• Work order:
Of all the lines below, return only those starting with the line holding "All structures and" and going on through the line holding "## Mutant 1: positions 10 and 55", exactly as written.

=== Section Start ===

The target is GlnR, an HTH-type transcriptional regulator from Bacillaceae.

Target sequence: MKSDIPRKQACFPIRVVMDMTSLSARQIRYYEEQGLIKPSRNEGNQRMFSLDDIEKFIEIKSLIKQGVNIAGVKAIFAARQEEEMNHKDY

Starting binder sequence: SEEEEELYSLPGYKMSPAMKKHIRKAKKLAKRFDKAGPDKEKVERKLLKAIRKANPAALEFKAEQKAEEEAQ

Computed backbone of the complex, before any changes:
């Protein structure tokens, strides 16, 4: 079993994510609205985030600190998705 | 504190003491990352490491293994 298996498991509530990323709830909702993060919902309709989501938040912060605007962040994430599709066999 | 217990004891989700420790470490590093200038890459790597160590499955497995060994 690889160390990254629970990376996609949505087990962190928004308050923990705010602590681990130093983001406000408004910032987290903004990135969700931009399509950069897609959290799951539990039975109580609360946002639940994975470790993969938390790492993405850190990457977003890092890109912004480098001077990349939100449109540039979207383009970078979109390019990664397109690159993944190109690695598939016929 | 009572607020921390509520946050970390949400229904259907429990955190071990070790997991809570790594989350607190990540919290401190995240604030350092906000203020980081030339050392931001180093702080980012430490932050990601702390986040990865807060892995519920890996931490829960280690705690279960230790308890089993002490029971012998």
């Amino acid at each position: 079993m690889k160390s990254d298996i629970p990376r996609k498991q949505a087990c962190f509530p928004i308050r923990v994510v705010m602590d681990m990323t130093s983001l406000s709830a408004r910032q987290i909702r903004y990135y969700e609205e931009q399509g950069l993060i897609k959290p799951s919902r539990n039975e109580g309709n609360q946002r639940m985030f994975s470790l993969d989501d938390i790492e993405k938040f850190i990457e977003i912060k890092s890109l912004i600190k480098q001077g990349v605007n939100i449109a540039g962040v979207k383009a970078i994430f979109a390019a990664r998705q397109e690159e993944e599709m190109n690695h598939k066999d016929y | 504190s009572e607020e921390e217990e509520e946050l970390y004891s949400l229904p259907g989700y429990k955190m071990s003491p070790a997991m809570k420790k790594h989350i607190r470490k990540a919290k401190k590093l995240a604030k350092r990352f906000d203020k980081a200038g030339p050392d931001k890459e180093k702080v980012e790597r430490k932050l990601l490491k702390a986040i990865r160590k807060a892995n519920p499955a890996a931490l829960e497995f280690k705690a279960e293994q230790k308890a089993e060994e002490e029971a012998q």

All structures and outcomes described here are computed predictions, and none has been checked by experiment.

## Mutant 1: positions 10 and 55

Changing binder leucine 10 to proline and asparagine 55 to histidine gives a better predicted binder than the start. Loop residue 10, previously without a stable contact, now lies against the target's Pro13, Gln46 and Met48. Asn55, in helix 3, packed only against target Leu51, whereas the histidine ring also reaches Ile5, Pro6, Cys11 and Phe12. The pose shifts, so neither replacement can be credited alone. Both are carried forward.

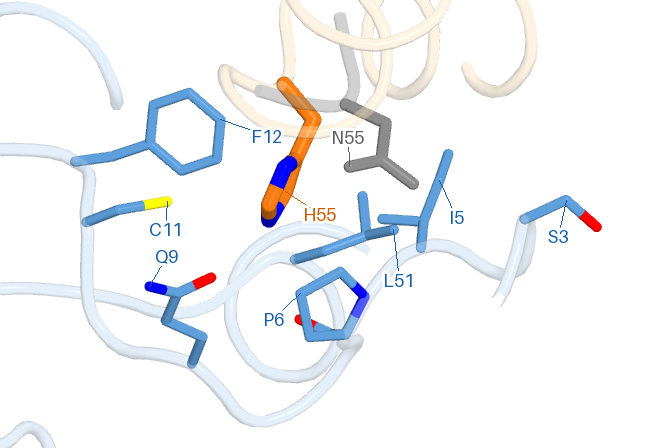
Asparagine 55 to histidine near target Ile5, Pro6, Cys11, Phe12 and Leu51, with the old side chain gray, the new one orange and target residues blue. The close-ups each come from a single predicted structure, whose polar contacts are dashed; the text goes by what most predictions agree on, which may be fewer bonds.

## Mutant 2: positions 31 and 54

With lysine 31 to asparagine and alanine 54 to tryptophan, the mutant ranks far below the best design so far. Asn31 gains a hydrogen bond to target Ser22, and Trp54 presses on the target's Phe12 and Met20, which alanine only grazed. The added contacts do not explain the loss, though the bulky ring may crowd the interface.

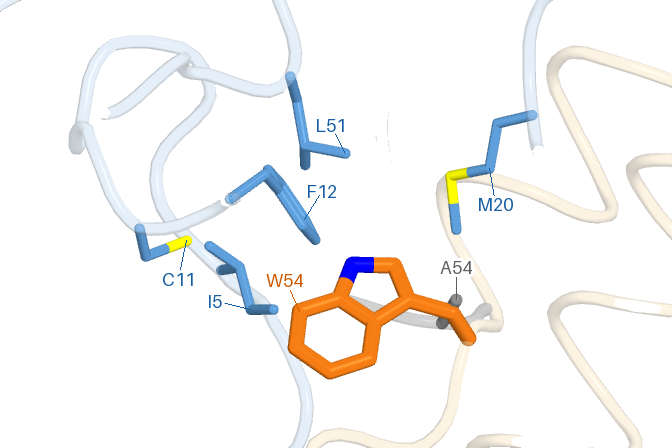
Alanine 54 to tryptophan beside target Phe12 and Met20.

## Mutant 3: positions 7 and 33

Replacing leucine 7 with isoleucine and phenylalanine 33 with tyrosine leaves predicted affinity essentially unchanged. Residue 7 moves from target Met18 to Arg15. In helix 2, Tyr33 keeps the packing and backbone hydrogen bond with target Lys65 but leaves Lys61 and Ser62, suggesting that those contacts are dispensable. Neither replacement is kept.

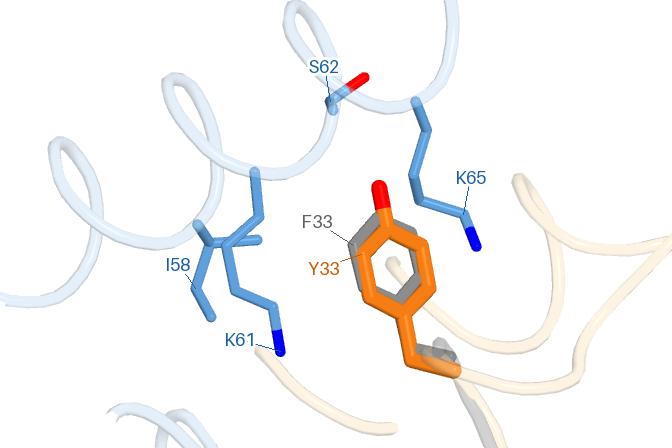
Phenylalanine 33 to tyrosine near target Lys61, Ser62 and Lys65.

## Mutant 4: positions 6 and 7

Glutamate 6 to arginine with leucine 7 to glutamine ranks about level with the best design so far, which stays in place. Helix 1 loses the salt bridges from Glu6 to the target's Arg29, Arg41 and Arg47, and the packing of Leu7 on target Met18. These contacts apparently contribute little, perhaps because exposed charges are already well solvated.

=== Section End ===

• Reply:
All structures and outcomes described here are computed predictions, and none has been checked by experiment.

## Mutant 1: positions 10 and 55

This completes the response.